At the time of writing this review, Birmingham is currently in the middle of the Flatpack Film Festival. Focused on more offbeat films than other festivals, and with more of a focus on animation than other, larger festivals, Flatpack is something I’ve wanted to go to since I’ve lived in Birmingham but never got around to until now. Thankfully, the first film I chose to see for Flatpack was a worthy one, helped by a brilliant director q&a afterwards. Coming about as the result of a letter from Studio Ghibli to director Michael Dudok de Wit, with this being the first film from de Wit, The Red Turtle is a film that’s pretty hard for me to review. The main element that makes the film work is its atmosphere, and that kind of thing is hard to describe in text, but I’ll give it a go, but you should definitely see the film as soon as you can, it’s a masterpiece.

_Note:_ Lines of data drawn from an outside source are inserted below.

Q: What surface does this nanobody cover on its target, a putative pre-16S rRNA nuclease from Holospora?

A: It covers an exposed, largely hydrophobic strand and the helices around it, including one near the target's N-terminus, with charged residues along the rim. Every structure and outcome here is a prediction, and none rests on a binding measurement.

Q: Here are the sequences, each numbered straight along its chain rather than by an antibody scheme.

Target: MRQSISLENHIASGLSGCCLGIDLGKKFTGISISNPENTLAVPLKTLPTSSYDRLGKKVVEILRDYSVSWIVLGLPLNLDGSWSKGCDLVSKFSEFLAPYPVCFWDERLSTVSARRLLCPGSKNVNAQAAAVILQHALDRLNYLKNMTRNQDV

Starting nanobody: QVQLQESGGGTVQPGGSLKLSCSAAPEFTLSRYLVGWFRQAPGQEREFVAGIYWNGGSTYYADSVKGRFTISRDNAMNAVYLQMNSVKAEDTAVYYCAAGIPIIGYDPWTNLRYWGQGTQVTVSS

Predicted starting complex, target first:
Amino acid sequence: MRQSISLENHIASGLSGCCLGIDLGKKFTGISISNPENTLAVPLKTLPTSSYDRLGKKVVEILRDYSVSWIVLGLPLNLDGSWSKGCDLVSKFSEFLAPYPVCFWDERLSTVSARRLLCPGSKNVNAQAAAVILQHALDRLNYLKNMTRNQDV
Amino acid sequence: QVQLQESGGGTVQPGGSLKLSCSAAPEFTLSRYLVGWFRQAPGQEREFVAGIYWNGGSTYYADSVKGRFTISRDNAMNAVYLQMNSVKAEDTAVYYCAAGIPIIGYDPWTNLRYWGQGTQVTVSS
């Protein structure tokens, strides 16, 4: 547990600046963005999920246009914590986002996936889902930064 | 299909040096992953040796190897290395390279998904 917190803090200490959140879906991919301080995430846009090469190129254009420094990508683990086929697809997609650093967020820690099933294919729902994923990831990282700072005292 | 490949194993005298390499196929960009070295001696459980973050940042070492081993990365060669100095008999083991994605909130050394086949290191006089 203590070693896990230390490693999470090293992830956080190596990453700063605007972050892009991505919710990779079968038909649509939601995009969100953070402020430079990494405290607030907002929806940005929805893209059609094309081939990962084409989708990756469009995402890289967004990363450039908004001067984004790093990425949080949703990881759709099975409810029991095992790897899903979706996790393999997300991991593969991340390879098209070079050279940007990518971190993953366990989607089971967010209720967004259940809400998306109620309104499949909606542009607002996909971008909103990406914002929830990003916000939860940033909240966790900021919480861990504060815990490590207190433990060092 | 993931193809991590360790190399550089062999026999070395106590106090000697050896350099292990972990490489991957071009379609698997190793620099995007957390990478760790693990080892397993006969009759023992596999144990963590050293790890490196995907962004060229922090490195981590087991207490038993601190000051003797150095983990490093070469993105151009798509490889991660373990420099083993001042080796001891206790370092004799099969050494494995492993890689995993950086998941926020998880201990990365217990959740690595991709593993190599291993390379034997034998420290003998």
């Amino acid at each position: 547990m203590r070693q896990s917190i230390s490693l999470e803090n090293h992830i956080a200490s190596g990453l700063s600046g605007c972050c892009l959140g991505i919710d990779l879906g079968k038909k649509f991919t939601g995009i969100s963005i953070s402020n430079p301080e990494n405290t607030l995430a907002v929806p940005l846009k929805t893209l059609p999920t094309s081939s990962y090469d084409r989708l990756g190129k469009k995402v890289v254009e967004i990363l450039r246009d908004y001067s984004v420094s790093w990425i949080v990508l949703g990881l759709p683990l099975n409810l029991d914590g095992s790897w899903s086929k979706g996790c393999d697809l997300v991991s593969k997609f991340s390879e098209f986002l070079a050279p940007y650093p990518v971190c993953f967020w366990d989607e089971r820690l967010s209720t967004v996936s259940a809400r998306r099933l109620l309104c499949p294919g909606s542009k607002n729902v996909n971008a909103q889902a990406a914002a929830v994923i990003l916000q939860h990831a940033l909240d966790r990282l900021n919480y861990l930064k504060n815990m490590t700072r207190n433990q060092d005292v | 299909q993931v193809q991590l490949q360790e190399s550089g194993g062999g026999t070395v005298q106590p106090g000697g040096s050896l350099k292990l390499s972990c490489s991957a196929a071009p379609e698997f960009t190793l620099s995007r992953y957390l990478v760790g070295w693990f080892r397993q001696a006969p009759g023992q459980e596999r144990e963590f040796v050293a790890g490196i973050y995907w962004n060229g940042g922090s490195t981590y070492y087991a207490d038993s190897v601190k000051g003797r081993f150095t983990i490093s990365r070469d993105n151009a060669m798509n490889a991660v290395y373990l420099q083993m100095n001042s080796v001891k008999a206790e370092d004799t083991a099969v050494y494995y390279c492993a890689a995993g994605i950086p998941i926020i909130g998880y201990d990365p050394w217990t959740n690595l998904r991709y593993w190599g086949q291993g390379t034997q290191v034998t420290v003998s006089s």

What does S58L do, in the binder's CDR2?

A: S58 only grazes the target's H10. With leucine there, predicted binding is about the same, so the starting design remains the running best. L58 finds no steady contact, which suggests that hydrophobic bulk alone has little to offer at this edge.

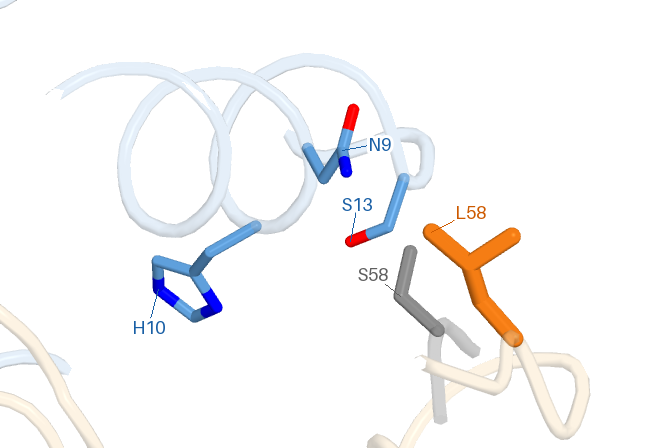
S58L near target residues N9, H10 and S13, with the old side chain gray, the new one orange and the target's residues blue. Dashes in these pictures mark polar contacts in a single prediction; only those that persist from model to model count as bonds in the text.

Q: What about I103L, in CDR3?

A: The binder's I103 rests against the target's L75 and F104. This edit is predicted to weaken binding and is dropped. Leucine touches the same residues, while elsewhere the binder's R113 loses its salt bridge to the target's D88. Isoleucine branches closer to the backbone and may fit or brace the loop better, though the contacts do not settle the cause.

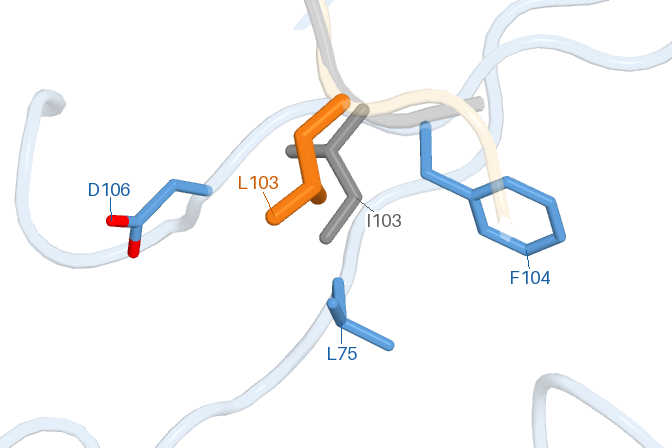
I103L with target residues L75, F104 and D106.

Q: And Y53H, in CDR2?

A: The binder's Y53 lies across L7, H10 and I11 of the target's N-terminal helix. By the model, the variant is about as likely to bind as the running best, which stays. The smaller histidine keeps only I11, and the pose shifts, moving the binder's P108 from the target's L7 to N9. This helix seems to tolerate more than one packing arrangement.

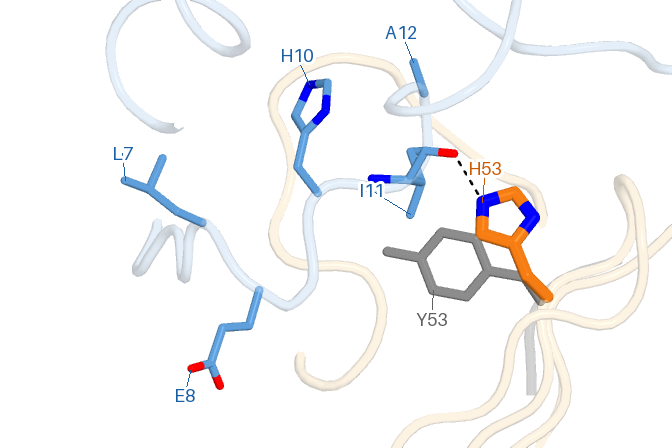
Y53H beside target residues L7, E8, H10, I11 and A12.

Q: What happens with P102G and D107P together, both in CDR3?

The film focuses on a man who finds himself stranded on a desert island after being set adrift in a storm. Whilst there is plenty of food and fresh water on the island for him to survive, he uses the bamboo on the island to fashion himself a raft so he can escape. However, every time he tries to escape, his raft gets destroyed by the titular red turtle, and that’s as much as I’m willing to say about the plot. The less you know about the plot of this film, the better the experience you have will be. What I will say is that there’s a brilliant sense of magic to the whole film, it draws you into the atmosphere of the film, keeping you engaged as the more fantastical elements of the story emerge. These elements don’t just come out of the blue though, they are set up earlier on in the film, with these elements linking into ideas regarding the tricks your mind plays on you when in isolation. There are also brilliant elements of guilt and love brought into the film which helps make the characters believable.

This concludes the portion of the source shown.